Санаторий расположился на берегу залива. Прямые ровные сосны вздымали кверху зеленые, пушистые вершины. Они глухо шумели под холодным ветром, дувшим с моря. Золотистые стволы ярко выделялись на фоне снега. Серое небо низко нависало над землей, по нему плыли темные кучевые облака, обещая снегопад в ближайшее время. Корпуса санатория оказались трехэтажными. Машина подлетела ко входу в центральный корпус и остановилась. Из дверей показался молодой парень и попросил поставить автомобиль на стоянке, метрах в ста.

Степанову поселили по ее просьбе в отдельном номере. По соседству расположились оба охранника. Уже через сутки к женщине заглянул врач-психолог. Начал осторожно расспрашивать о прошлом. Марина выдержала минут пять, а затем твердо пообещала:

— Катитесь, пока целы! Что вы мне в душу лезете? Со своими проблемами я и сама справлюсь. Не нужны мне душещипательные беседы, это вы приберегите для нервных дамочек! Ясно?

Доктор явно не понял. Слегка улыбнулся, считая сказанное грубоватой шуткой и продолжил расспросы. Марина встала, спокойно закрутила ему руку за спину и выбросила из номера, пригрозив:

— Сунешься, челюсти переломаю, чтоб говорить не мог! Катись и больше даже близко не подходи! Не рискуй здоровьем.
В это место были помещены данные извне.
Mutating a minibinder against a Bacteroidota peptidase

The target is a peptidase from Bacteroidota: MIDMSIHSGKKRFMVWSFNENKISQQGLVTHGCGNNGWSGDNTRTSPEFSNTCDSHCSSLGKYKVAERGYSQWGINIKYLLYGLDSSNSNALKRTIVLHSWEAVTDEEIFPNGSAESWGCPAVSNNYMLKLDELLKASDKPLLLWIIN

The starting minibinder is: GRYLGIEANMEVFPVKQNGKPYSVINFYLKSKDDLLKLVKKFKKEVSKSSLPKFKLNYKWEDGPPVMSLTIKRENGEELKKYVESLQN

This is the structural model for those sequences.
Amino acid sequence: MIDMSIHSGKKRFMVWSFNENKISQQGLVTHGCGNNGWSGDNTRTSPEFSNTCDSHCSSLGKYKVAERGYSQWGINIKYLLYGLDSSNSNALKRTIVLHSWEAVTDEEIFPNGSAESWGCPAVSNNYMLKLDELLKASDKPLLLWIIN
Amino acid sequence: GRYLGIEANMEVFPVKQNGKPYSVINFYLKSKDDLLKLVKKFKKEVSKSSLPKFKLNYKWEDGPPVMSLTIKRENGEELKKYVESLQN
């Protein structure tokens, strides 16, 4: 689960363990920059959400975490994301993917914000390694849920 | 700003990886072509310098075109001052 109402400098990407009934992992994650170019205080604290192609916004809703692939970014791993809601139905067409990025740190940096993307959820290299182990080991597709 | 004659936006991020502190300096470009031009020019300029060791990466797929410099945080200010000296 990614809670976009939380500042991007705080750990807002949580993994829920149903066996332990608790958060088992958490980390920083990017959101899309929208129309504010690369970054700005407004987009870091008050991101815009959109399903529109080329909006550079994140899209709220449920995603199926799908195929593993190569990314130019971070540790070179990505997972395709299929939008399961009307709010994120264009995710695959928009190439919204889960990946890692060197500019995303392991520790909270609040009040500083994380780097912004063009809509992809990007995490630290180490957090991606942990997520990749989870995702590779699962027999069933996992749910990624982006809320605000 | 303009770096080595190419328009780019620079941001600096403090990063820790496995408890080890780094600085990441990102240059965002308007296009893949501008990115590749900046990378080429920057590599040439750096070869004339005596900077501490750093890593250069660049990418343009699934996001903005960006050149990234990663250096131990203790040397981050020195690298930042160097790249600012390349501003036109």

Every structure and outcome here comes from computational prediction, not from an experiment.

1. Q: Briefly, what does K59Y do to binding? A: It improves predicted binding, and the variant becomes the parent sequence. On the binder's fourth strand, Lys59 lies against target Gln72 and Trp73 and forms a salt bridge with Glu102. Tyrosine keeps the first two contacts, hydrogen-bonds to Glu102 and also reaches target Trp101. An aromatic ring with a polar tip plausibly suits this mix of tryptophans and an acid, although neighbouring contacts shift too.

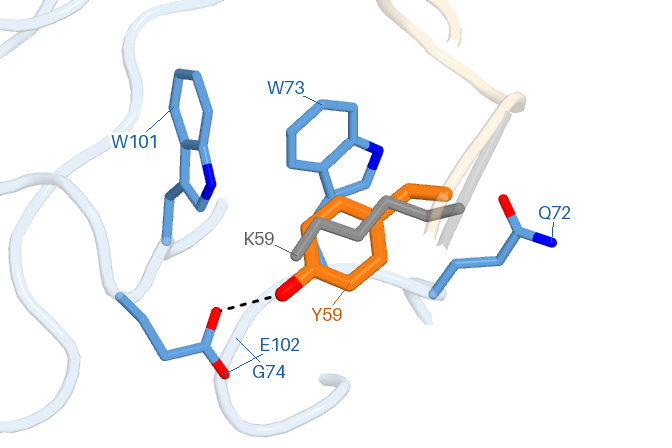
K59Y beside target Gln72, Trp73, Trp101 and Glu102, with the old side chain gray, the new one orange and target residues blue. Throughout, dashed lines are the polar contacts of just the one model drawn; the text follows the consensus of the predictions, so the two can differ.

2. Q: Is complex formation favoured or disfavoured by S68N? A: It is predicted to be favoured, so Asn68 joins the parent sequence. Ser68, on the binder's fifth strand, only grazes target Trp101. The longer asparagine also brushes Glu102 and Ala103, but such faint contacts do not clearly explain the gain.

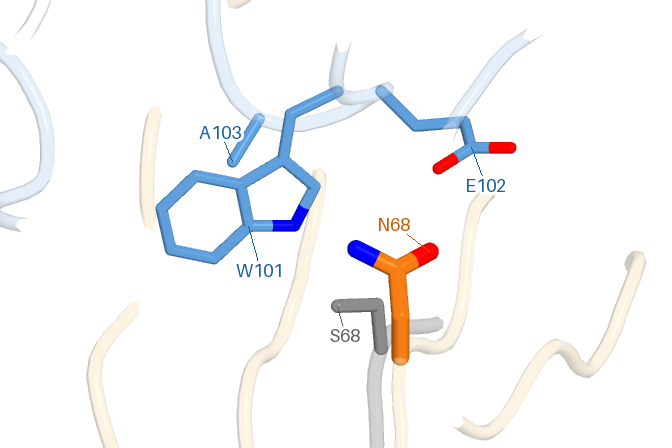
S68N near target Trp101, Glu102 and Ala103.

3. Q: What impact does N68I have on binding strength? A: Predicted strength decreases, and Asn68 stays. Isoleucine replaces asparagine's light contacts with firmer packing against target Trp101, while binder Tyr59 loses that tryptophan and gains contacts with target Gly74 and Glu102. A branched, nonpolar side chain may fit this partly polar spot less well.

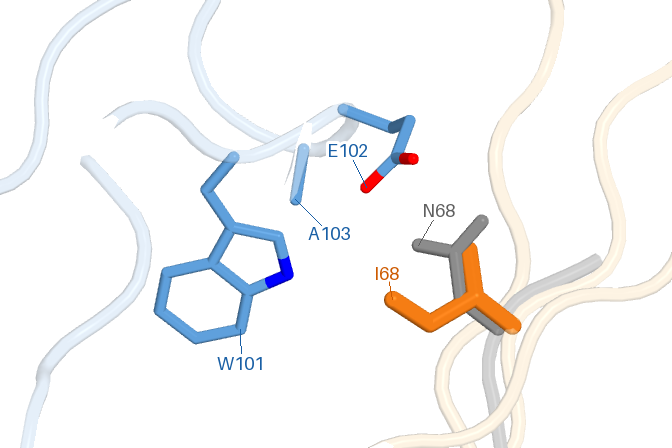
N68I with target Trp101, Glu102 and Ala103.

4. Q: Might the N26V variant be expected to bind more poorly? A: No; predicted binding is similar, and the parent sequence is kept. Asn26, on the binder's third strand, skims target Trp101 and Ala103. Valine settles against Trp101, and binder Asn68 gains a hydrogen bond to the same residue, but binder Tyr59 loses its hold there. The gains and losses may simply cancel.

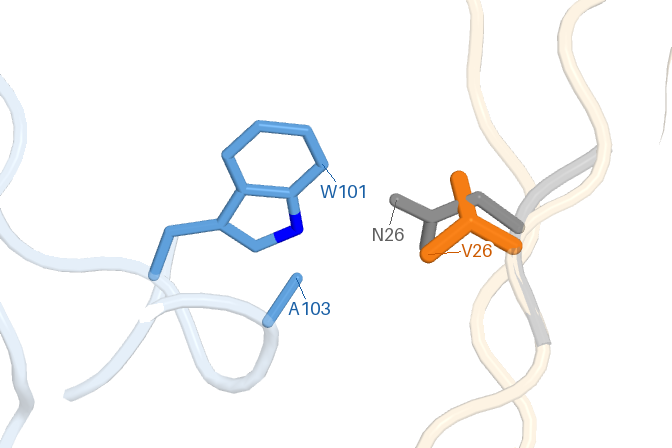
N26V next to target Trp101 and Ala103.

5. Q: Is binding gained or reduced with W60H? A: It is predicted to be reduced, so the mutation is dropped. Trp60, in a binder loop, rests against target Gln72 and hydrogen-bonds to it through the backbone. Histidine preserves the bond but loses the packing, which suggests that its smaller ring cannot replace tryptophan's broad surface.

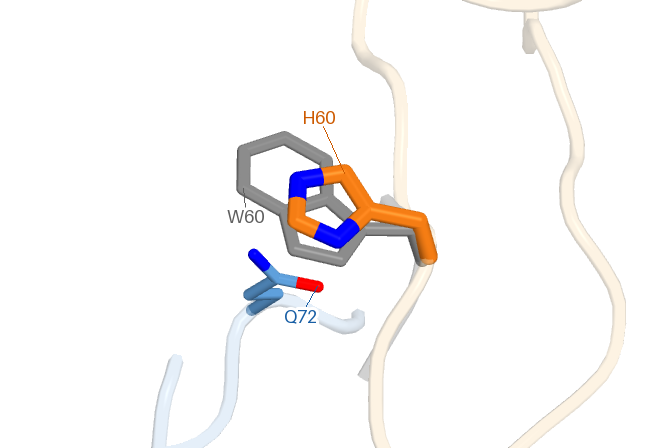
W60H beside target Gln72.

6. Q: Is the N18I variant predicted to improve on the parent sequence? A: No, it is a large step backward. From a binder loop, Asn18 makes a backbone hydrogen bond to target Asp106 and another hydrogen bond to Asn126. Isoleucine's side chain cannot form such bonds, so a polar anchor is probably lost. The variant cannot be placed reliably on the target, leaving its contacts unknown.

Здоровенный крепкий мужчина в затемненных очках офигело смотрел на закрывшуюся дверь, потирая заболевшую руку. Он понял лишь одно — сунется к этой женщине и головы ему не сносить. Покрутил головой в пустом коридоре, не видит ли кто его позора и направился вниз, к главному врачу санатория, чтобы пожаловаться на пациентку. Но даже вмешательство главврача не могло ничего изменить. Степанова в самой резкой форме отозвалась о психологах и потребовала убрать от нее этого эскулапа, чтоб «не возникло соблазна набить рожу». Больше недоразумений не возникало. С остальными врачами Марина кое-как мирилась, хотя спецназовцы после каждого посещения процедур выслушивали ее недовольные речи.

Не смотря на холодный ветер постоянно дувший с залива, Марина подолгу стояла на берегу между сосен, смотря на обледеневшую гладь и бурунчики на далеком серо-синем просторе. Временами небо по цвету сливалось с гладью залива. Скрипели и шуршали над головой сосны. Черные камни торчали из снега, грея каменные спины под не ласковым редким солнцем. Перед глазами Степановой часто проносились видения таких же камней, но в Афганистане. Ее рейды по заснеженным горам. Она начала все чаще вспоминать горную страну и друзей.